Talvez existam dois tipos primordiais de cineastas que adaptam obras literárias para o terreno das imagens narradas. O primeiro, dominado pelo respeito à obra raiz, tenta honrar as letras com o seu cinema. O segundo, crente de que os dois meios são incompatíveis (ou de que seu filme será melhor do que o livro...), partem para filmar sem mostrar constrangimentos com eventuais distanciamentos da obra original.

Meirelles mostra-se claramente adepto da primeira postura, vide suas traduções coesas para Cidade de Deus, de Paulo Lins, e O Jardineiro Fiel, de John Le Carré.

Assistindo a Ensaio Sobre a Cegueira, percebe-se a tradução literal do que é física e visualmente possível no campo do cinema, e o filme poderá virar estudo de caso. Dos segundos de abertura num semáforo ao desenvolvimento de boa parte dos incidentes que estabelecem o eixo dramático do livro de José Saramago, percebemos que a palavra de ordem é mesmo fidelidade.

Aqui, a população de uma cidade (talvez do mundo) vai ficando cega. Eles só enxergam uma tonalidade branca, "um mar de leite", e o mal súbito afeta a todos, exceto uma mulher (Julianne Moore), a esposa do médico (Mark Ruffalo). Num grupo que se forma involuntariamente, há ainda "a rapariga de óculos escuros" (Alice Braga), o "ladrão de carro" (Don McKellar, também roterista), o velho da venda preta (Danny Glover)...

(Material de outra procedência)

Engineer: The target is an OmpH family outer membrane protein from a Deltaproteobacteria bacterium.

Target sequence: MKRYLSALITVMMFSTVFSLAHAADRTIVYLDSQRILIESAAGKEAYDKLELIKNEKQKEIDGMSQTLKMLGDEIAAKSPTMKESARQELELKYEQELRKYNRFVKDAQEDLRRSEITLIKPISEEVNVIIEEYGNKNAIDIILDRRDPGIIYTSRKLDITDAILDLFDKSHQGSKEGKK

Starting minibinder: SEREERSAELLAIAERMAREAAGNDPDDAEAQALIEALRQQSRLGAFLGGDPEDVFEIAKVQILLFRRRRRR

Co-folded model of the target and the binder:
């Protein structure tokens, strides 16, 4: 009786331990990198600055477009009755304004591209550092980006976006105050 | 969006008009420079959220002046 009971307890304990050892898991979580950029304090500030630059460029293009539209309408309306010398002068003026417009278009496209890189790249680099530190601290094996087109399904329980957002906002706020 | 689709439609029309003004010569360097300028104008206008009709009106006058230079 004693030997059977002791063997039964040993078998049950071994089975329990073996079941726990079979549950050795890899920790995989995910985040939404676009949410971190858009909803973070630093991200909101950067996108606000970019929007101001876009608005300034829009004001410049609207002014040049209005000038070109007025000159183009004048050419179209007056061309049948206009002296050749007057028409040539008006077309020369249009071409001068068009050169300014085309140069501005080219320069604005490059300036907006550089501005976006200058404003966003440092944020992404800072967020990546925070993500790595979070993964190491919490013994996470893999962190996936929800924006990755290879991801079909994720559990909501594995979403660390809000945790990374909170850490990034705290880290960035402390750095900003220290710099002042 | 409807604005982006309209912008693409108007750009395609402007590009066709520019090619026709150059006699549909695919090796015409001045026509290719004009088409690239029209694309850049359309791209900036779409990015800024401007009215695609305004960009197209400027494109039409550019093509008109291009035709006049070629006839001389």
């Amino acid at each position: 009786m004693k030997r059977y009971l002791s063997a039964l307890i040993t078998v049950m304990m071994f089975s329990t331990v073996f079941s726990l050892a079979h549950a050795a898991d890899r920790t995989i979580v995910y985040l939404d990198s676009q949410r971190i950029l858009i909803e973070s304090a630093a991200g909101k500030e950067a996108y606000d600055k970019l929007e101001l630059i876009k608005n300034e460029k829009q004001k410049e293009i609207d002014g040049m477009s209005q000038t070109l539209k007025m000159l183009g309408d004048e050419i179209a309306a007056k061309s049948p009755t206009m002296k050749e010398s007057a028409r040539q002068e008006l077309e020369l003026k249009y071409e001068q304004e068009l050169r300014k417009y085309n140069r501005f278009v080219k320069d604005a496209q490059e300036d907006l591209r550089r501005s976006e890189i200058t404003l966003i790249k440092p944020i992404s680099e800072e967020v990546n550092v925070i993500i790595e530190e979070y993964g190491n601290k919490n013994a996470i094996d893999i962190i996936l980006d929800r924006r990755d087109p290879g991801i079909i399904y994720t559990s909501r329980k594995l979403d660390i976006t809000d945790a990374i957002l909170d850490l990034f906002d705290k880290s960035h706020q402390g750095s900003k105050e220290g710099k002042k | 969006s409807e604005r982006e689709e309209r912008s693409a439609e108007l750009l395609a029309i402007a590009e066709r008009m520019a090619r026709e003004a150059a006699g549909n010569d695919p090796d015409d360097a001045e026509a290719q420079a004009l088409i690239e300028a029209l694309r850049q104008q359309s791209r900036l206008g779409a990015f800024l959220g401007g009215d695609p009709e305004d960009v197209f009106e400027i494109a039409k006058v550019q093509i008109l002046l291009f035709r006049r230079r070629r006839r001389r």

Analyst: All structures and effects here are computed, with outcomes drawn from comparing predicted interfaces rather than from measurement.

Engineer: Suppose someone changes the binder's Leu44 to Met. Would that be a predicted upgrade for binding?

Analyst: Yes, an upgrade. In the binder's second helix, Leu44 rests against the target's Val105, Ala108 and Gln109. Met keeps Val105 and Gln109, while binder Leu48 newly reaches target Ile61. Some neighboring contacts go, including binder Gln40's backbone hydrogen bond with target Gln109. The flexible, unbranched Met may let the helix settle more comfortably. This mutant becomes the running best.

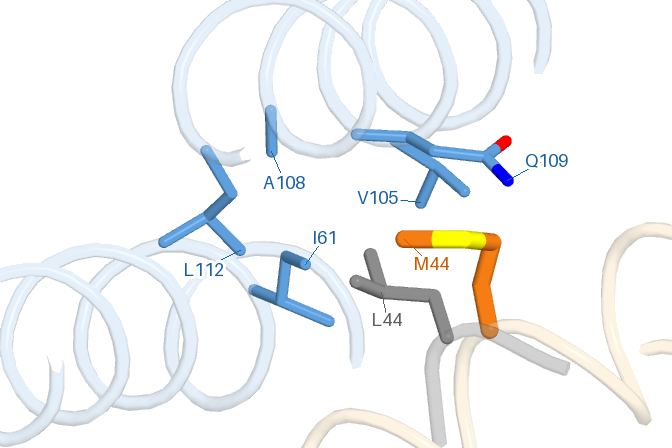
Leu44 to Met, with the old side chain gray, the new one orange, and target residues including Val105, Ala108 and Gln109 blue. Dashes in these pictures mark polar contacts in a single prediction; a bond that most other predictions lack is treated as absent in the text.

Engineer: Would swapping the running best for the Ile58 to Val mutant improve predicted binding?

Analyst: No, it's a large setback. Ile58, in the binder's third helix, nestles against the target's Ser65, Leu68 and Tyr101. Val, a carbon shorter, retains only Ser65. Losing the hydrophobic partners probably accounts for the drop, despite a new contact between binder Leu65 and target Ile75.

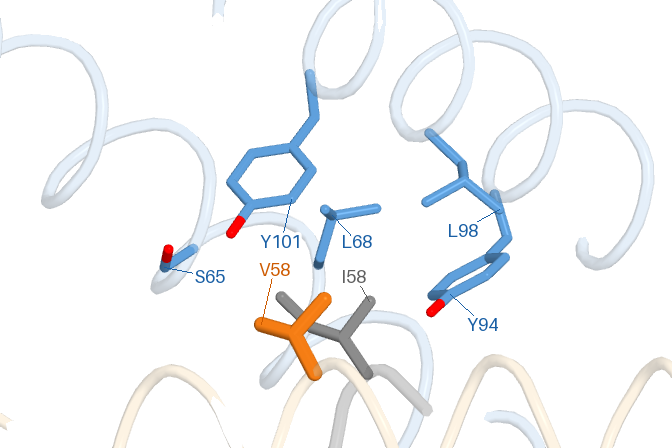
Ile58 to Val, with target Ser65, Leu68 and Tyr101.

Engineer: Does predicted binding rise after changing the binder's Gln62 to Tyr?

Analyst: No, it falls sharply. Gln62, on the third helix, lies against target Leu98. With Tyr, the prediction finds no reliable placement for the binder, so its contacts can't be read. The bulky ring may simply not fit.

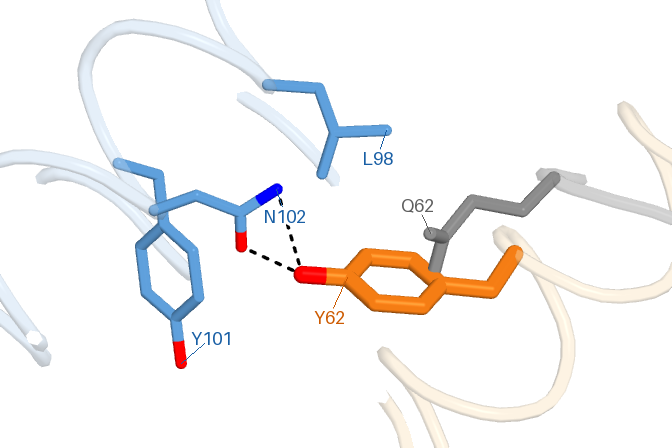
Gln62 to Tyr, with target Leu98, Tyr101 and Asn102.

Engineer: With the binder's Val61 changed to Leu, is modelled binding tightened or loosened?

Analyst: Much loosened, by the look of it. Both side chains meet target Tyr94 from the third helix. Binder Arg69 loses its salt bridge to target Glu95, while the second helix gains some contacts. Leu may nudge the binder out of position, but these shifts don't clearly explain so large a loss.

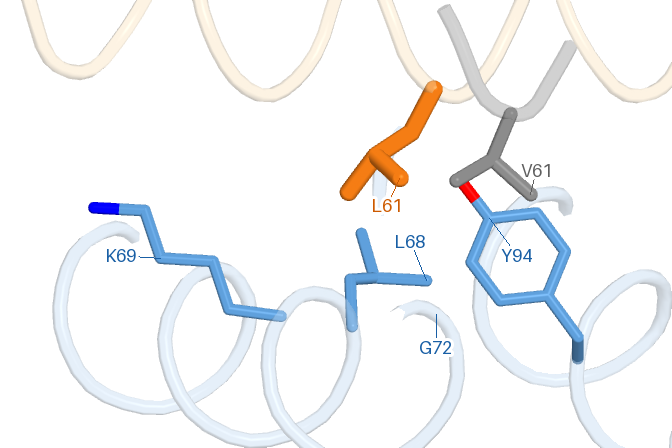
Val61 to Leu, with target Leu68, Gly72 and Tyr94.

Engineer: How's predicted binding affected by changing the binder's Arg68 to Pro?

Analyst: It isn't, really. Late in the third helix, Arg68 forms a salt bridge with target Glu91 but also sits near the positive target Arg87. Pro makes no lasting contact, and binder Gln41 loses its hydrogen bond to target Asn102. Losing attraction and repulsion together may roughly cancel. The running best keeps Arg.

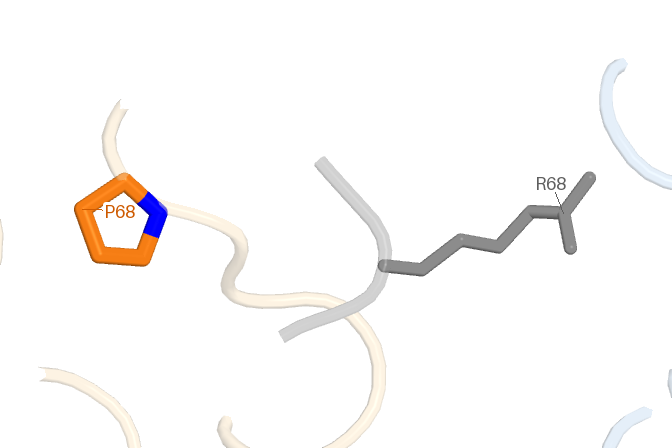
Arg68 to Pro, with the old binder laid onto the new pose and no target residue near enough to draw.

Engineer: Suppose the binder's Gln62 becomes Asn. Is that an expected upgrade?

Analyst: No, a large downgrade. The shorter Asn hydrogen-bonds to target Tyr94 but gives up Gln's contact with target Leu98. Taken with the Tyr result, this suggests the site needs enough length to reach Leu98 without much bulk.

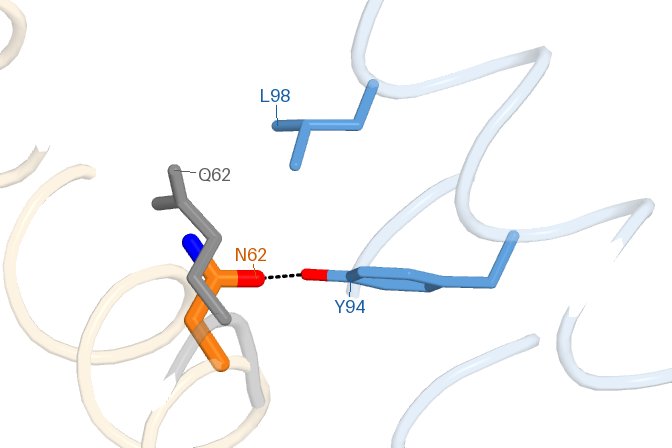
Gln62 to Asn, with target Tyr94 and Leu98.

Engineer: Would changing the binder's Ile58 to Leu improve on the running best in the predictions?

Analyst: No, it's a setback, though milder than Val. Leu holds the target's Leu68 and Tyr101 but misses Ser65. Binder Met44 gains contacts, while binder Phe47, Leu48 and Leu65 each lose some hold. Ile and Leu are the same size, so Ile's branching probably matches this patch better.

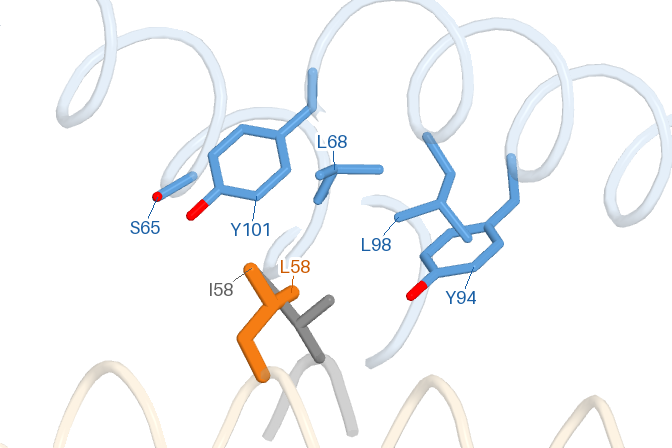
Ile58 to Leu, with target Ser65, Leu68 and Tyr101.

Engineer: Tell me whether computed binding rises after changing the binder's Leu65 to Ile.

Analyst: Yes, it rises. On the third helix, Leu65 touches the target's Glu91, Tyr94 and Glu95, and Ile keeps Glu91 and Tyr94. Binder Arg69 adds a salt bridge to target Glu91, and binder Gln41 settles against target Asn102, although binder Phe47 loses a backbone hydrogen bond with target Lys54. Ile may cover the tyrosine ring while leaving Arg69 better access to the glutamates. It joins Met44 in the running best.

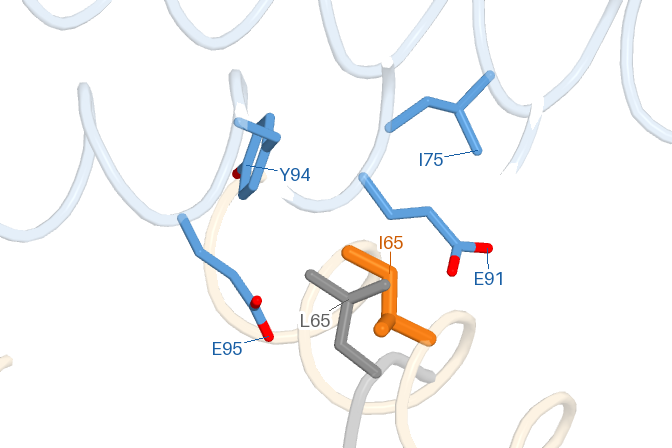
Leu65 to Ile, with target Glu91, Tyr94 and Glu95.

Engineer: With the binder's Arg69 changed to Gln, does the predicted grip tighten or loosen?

Eles terminam numa espécie de campo de concentração, sob regime de quarentena, e o tom apocalíptico é confirmado numa série de conflitos internos que, curiosamente, têm algo de muito teatral na composição enclausurada, ou mesmo na percepção de que os atores estão participando de numa oficina especial de cegueira no palco.

Os primeiros 30 minutos revelam virtudes e já seus problemas. A fidelidade amorosa de Meirelles pela obra de Saramago chega a ser tocante, mas logo vemos que há algo mais do que a fidelidade de tom e de imagem que faz um filme existir. Como traduzir, por exemplo, a tensão transmitida pelo texto corrido e sem pontuação clara de diálogos e narração, sentida no livro? Seria com o ritmo inclemente da montagem na primeira metade?

Meirelles e seu fotógrafo e parceiro César Charlone administram as imagens com grande domínio, mas já algo no design deles que parece querer nos dominar constantemente. Investem num cansativo efeito cegueira, como se estivéssemos com as pupilas constantemente dilatadas. Passa a sensação de tradução ao pé da letra que termina como problema.

Nesse sentido, voltamos à idéia de olhar, ver e reparar. Ensaio Sobre a Cegueira parece estar correndo em alta velocidade com a suspeita de que precisa fazer o serviço em duas horas pontuais. Essa duração, repleta de incidentes, sugere uma obra que se beneficiaria de ainda mais tempo para existir dentro do pânico desorientado da raça humana sugerido pelo livro.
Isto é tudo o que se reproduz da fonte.